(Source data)

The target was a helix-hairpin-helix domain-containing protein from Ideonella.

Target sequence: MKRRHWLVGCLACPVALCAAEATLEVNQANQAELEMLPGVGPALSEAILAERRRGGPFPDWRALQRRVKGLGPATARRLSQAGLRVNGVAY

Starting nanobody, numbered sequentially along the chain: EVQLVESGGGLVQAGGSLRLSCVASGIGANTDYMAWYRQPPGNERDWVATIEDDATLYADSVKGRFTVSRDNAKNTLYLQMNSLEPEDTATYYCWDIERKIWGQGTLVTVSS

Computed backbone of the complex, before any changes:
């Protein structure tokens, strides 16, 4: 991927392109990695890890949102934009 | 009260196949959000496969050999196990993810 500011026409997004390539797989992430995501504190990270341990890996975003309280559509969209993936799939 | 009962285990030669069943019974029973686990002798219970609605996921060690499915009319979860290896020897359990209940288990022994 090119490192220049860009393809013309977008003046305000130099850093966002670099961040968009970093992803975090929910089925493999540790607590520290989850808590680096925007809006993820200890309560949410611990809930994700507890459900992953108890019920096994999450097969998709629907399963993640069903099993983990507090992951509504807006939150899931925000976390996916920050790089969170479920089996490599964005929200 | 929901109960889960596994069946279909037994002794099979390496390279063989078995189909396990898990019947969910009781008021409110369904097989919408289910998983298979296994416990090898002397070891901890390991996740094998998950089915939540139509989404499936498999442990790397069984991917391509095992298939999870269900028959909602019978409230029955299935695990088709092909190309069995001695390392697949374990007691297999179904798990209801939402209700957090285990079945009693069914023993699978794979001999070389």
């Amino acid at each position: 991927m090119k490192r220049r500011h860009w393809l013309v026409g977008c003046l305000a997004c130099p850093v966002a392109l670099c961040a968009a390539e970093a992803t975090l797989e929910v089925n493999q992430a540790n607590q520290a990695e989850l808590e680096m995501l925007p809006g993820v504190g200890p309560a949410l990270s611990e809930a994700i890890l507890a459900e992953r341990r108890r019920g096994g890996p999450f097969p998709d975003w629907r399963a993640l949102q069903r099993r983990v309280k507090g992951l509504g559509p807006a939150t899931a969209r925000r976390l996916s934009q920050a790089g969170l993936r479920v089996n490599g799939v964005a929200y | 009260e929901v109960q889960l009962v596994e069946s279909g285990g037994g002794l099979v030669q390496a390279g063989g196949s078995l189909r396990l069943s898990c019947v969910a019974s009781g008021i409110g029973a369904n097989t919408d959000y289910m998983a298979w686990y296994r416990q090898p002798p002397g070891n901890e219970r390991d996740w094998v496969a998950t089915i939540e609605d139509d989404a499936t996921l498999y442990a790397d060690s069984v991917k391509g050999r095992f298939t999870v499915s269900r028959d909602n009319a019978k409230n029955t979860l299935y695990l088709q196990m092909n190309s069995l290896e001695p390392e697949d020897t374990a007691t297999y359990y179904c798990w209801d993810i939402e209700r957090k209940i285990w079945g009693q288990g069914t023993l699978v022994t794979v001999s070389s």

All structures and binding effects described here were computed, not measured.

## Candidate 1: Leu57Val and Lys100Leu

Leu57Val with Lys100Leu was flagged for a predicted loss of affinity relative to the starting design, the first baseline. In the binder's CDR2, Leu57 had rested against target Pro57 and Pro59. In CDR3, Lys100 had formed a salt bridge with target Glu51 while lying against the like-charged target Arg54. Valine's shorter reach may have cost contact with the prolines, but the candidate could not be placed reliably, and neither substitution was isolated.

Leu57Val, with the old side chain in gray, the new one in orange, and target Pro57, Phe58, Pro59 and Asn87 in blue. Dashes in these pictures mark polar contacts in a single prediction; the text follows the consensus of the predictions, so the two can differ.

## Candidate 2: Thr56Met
--
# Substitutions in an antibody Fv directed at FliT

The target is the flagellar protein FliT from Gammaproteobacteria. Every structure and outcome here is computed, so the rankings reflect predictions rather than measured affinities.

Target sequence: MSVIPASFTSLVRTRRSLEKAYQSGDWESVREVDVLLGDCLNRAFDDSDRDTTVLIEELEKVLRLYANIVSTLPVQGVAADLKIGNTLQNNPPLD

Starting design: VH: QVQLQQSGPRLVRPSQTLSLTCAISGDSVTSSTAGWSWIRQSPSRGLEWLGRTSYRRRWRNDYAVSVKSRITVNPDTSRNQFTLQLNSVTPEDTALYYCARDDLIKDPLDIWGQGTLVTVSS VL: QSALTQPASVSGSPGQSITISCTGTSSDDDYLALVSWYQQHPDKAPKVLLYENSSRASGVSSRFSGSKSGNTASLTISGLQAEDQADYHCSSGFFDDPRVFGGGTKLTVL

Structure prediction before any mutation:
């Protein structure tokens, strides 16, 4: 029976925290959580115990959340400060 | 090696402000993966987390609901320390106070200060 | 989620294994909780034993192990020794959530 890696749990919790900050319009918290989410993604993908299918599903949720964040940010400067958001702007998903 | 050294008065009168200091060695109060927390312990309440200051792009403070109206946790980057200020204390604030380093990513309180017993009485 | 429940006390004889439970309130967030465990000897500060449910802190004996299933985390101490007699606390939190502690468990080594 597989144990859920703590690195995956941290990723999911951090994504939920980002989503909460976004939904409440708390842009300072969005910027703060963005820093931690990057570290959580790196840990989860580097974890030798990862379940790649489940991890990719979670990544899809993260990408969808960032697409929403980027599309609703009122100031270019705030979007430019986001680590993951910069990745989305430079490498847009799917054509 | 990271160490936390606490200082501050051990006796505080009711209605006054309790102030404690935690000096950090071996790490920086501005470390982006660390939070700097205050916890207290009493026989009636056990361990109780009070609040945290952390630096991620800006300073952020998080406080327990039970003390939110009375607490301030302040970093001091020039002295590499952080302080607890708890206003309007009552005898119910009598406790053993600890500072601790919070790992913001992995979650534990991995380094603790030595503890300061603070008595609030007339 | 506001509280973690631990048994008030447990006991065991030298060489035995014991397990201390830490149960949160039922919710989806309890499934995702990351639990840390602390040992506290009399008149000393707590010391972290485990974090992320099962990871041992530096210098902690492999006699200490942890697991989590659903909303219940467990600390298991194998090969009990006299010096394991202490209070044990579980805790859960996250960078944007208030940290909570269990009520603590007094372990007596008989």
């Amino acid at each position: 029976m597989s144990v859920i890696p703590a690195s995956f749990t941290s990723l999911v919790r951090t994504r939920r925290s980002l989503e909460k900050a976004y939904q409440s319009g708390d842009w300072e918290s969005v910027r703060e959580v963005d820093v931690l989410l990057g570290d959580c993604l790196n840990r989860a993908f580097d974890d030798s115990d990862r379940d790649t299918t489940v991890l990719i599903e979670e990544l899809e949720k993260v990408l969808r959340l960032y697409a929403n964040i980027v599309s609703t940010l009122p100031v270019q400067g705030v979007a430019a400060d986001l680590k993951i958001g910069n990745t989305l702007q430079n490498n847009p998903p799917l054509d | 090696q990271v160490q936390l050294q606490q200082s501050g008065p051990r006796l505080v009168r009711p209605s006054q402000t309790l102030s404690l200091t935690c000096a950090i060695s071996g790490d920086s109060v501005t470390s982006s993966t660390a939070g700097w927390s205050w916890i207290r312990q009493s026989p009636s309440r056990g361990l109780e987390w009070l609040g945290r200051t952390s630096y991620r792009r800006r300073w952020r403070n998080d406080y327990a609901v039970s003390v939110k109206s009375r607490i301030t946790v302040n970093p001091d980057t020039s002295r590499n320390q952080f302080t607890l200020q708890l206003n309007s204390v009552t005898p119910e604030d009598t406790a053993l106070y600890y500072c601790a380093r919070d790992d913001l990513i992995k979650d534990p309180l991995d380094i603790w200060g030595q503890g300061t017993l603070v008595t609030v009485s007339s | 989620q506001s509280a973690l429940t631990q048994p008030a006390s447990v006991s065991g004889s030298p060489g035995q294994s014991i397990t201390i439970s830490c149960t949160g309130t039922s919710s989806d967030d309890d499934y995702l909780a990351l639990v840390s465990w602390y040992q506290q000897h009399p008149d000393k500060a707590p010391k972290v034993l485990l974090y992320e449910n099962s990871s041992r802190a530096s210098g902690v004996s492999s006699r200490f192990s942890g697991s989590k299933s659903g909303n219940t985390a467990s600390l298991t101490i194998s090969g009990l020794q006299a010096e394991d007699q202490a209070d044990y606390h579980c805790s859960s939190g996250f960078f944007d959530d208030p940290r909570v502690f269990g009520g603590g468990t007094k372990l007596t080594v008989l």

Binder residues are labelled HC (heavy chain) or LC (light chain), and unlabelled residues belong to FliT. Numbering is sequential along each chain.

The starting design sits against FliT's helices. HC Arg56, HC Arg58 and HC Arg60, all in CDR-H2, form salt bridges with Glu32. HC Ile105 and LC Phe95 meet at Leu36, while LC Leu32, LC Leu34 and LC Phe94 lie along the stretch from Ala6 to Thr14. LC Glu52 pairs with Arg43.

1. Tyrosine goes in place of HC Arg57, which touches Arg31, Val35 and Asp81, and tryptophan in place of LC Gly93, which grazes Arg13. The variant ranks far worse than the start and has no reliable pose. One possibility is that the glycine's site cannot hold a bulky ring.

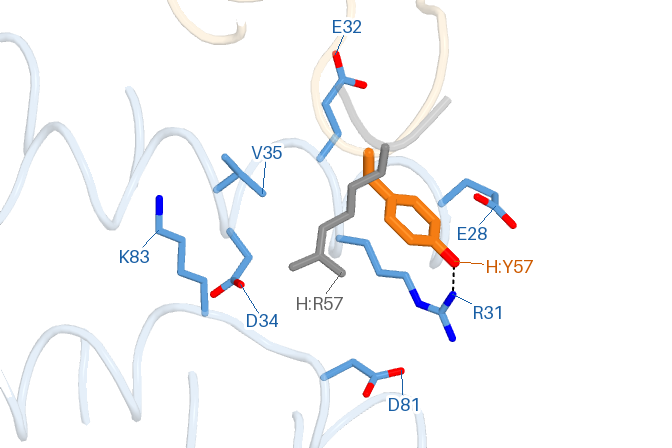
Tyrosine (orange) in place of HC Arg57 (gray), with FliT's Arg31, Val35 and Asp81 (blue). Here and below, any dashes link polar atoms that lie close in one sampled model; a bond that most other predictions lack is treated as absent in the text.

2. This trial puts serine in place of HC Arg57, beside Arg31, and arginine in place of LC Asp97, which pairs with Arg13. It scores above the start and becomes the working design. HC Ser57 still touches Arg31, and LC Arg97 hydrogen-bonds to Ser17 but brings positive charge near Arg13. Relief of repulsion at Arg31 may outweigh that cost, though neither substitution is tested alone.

Instructions to follow: Look above for the line with "The target was" and the line with "Computed backbone of". Retype those two lines and every line between them exactly, adding nothing.

Exercise result:
The target was a helix-hairpin-helix domain-containing protein from Ideonella.

Target sequence: MKRRHWLVGCLACPVALCAAEATLEVNQANQAELEMLPGVGPALSEAILAERRRGGPFPDWRALQRRVKGLGPATARRLSQAGLRVNGVAY

Starting nanobody, numbered sequentially along the chain: EVQLVESGGGLVQAGGSLRLSCVASGIGANTDYMAWYRQPPGNERDWVATIEDDATLYADSVKGRFTVSRDNAKNTLYLQMNSLEPEDTATYYCWDIERKIWGQGTLVTVSS

Computed backbone of the complex, before any changes:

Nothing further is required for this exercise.